The downloaded files should be uncompressed in a directory data/meme. The final directory should be:

localhost:~> cd data
localhost:~> mkdir meme
localhost:~> cd meme
localhost:~> wget http://meme-suite.org/meme-software/Databases/motifs/motif_databases.12.18.tgz
localhost:~> wget http://meme-suite.org/meme-software/Databases/gomo/gomo_databases.3.2.tgz
localhost:~> tar xzf motif_databases.12.18.tgz
localhost:~> tar xzf gomo_databases.3.2.tgz
localhost:~> rm gomo_databases.3.2.tgz motif_databases.12.18.tgz
localhost:~> tree -d
.
├── gomo_databases
└── motif_databases
    ├── ARABD
    ├── CIS-BP
    ├── CISBP-RNA
    ├── ECOLI
    ├── EUKARYOTE
    ├── FLY
    ├── HUMAN
    ├── JASPAR
    ├── MALARIA
    ├── MIRBASE
    ├── MOUSE
    ├── PROKARYOTE
    ├── PROTEIN
    ├── RNA
    ├── TFBSshape
    ├── WORM
    └── YEAST

19 directories

See also an example in our test project: https://ftp.ncbi.nlm.nih.gov/pub/pm4ngs/examples/chipexo-single/data/

Test Project

A test project is available (read-only) at https://ftp.ncbi.nlm.nih.gov/pub/pm4ngs/examples/chipexo-single/

Extra requirements

Creating BWA indexes

This workflow uses BWA for sequence alignment.
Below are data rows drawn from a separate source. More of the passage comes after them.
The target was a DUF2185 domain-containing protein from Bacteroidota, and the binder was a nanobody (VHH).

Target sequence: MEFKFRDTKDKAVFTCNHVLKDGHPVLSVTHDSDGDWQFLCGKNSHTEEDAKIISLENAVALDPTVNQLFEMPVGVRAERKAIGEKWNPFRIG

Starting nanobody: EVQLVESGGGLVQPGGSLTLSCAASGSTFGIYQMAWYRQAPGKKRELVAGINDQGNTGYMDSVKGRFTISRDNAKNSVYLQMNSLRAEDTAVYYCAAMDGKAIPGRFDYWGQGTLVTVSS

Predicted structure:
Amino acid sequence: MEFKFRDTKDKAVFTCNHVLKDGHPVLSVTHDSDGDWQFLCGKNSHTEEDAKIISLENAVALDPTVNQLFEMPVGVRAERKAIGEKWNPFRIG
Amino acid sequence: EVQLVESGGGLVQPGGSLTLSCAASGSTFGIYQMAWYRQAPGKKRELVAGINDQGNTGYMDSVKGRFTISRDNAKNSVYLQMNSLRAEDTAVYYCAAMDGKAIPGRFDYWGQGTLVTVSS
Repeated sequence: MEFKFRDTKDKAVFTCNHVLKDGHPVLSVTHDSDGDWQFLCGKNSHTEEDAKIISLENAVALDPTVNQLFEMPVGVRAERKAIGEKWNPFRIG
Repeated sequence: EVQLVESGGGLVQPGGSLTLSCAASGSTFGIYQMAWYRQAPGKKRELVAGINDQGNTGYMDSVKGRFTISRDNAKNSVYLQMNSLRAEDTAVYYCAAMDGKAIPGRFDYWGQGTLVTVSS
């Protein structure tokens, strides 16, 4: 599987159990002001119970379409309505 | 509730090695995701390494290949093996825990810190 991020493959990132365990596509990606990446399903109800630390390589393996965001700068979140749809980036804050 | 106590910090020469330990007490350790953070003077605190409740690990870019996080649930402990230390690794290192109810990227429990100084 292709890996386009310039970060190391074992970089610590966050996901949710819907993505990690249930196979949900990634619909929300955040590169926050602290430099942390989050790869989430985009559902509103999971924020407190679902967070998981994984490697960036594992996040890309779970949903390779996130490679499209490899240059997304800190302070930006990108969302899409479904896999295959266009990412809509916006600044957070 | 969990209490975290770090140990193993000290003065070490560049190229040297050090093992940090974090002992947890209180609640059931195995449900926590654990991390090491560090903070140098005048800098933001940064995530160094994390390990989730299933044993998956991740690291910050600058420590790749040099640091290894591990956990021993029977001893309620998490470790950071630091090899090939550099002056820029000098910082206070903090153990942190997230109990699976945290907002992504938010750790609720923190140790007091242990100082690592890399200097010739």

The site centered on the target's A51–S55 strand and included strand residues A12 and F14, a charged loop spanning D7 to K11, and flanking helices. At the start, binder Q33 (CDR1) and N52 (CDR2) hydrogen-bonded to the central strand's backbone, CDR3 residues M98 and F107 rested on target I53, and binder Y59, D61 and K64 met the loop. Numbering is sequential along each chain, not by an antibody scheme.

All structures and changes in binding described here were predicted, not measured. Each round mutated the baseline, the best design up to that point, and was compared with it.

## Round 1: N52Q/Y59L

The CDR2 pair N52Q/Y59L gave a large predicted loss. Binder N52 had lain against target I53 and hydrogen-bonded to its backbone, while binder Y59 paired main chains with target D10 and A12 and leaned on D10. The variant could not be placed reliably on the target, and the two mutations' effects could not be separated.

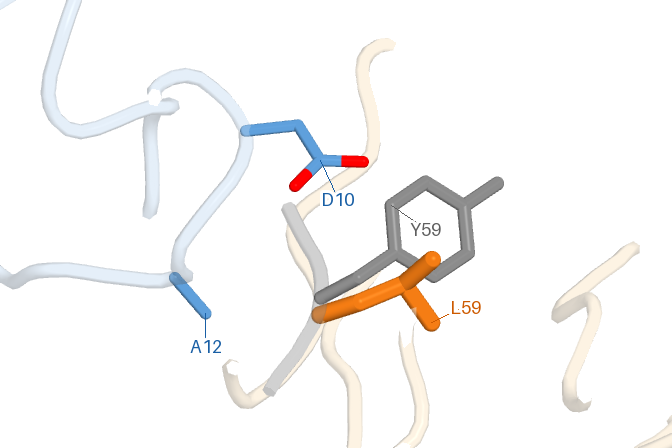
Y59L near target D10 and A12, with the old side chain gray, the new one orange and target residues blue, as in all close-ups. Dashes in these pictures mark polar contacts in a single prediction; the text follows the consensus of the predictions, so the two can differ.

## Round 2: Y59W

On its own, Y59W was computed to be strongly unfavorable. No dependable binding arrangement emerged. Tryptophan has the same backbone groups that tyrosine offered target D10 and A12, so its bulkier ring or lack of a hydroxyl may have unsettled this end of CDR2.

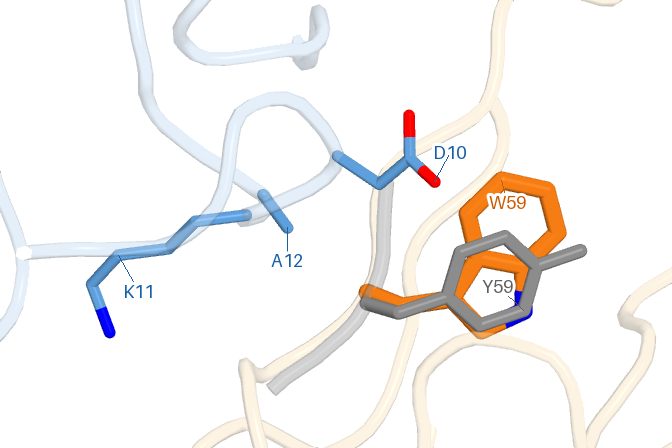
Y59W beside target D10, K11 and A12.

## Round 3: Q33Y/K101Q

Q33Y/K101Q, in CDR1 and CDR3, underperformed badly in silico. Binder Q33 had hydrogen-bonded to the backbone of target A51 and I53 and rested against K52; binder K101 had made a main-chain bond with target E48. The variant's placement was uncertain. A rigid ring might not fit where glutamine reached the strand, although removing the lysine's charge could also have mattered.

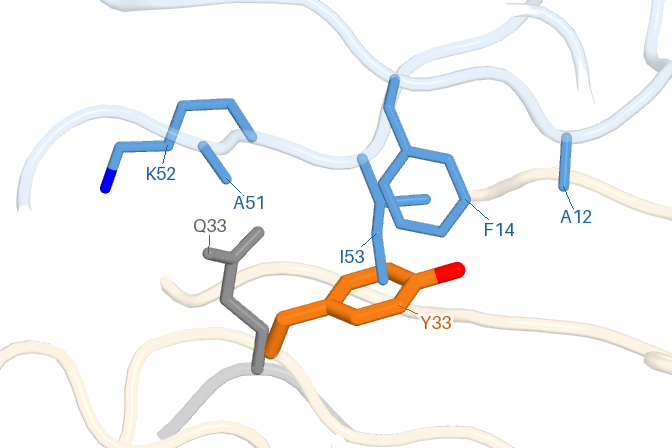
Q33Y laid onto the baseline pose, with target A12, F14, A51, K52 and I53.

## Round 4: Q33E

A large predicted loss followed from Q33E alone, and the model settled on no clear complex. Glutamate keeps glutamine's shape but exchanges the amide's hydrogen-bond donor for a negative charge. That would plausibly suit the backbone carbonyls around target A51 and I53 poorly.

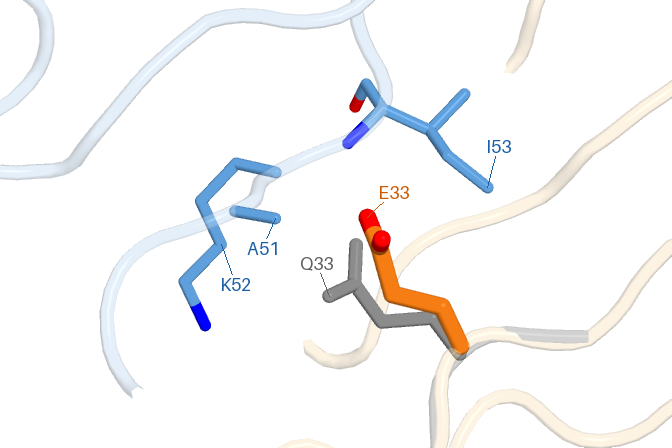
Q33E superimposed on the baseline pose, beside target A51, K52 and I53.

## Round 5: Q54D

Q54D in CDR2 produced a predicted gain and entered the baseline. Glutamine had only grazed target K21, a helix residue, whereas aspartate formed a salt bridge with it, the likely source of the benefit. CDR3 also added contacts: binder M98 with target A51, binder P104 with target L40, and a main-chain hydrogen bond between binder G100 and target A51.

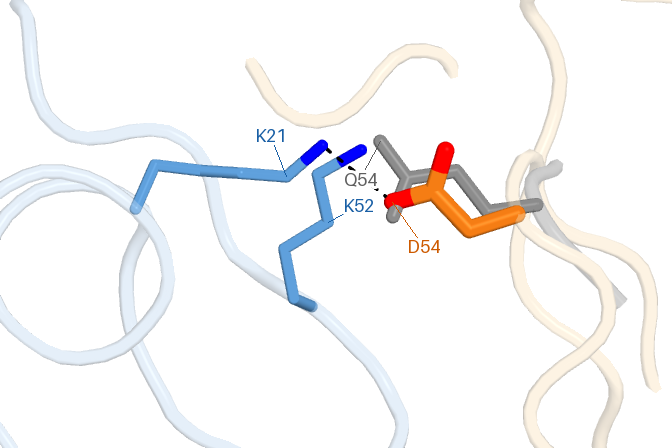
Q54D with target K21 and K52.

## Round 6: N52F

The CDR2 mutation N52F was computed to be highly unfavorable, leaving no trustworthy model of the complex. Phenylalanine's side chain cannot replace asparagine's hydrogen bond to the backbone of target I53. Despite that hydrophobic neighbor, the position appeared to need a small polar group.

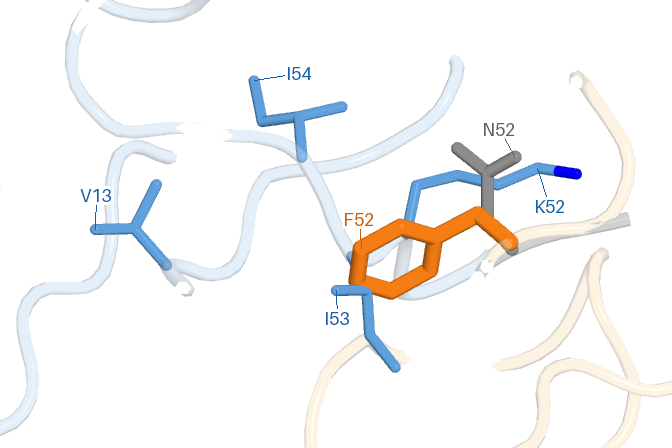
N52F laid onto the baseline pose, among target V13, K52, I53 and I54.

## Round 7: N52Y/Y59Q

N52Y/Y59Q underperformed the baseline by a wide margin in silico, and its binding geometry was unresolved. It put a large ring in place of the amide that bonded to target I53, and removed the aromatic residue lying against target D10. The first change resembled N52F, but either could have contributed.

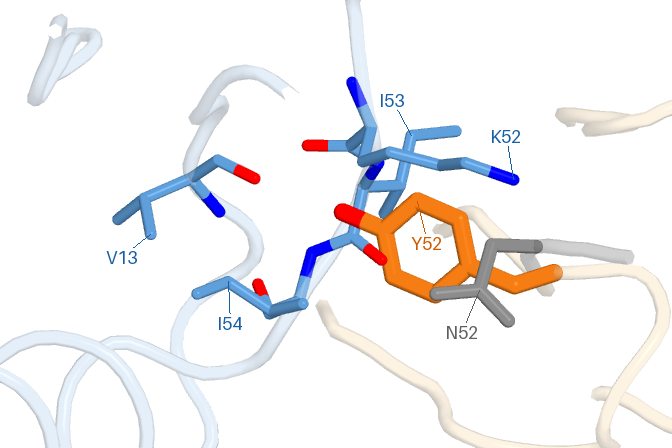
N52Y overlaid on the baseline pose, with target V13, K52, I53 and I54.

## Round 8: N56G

The BWA index creation is not included in the workflow, that's why we are including an small section here to describe how the BWA indexes can be created.

The genome.fa file should be copied to the genome directory.

localhost:~> conda activate /home/veraalva/chipexo-single/bin/bioconda
localhost:~> conda activate --stack /home/veraalva/chipexo-single/bin/jupyter
localhost:~> cd chipexo-single/data
localhost:~> mkdir genome
localhost:~> cd genome
localhost:~> mkdir BWA
localhost:~> cd BWA
localhost:~> cwl-runner --no-container ../../../bin/cwl-ngs-workflows-cbb/tools/BWA/bwa-index.cwl --sequences genome.fa
localhost:~> cd ..
localhost:~> tree
.
├── BWA
│   ├── genome.fa
│   ├── genome.fa.amb
│   ├── genome.fa.ann
│   ├── genome.fa.bwt
│   ├── genome.fa.pac
│   └── genome.fa.sa
└── genome.fa

1 directory, 7 files

Here all files inside the directory BWA are created by the workflow.

Creating BED files from GTF

For generating a BED file from a GTF.

The genes.gtf file should be copied to the genome directory.

localhost:~> conda activate /home/veraalva/chipexo-single/bin/bioconda
localhost:~> conda activate --stack /home/veraalva/chipexo-single/bin/jupyter
localhost:~> cd chipexo-single/data
localhost:~> mkdir genome
localhost:~> cd genome
localhost:~> cwl-runner --no-container ../../bin/cwl-ngs-workflows-cbb/workflows/UCSC/gtftobed.cwl --gtf genes.gtf
localhost:~> tree
.
├── genes.bed
├── genes.genePred
├── genes.gtf
└── genome.fa

0 directory, 4 files

Here the files genes.bed and genes.genePred are created from the workflow.